→ How to complete this task: Go through the entries one line at a time, and gather every line that has the word "first".

→ Entries shown:
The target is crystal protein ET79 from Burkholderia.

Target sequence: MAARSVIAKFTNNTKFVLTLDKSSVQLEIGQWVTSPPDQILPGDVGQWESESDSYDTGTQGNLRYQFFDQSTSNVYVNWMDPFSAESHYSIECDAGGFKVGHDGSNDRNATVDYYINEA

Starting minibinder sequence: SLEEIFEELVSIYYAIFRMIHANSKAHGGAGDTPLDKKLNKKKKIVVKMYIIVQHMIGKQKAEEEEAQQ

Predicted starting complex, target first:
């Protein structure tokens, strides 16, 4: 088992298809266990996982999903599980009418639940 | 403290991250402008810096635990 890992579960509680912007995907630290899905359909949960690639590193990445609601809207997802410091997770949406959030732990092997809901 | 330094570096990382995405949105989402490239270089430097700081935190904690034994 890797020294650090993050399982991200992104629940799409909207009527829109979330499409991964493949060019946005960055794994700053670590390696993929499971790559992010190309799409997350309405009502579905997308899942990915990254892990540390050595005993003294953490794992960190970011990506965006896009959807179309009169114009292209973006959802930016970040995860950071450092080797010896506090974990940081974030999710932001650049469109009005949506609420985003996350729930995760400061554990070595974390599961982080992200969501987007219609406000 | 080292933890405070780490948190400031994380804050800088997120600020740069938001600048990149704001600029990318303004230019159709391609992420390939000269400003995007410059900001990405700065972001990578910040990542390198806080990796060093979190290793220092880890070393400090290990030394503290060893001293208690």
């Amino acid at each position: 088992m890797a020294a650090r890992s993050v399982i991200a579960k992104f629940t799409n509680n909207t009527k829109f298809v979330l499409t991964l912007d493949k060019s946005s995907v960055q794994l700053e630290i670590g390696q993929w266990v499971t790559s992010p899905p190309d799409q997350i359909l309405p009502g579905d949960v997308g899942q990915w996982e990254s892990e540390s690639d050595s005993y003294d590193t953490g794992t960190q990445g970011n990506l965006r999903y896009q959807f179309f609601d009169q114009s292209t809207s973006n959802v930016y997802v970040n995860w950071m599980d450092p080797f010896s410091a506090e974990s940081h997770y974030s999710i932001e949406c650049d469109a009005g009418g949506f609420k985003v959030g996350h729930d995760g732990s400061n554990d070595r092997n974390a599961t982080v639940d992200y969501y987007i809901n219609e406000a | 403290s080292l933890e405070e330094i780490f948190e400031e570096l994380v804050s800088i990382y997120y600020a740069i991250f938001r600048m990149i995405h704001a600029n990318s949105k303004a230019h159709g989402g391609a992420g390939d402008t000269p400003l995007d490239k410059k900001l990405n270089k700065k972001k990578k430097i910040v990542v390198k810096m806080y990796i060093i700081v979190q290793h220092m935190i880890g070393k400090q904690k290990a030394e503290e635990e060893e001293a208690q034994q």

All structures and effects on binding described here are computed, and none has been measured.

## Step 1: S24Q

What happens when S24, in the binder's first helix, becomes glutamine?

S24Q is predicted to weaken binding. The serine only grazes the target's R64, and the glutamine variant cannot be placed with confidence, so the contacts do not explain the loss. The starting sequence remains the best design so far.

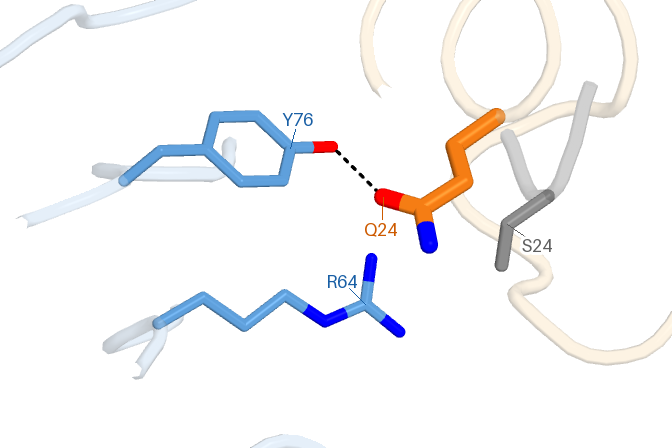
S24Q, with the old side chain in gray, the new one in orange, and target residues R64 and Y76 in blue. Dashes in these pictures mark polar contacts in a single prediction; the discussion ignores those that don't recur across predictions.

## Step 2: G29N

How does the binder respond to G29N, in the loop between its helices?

→ Response to the task:
Predicted starting complex, target first:
What happens when S24, in the binder's first helix, becomes glutamine?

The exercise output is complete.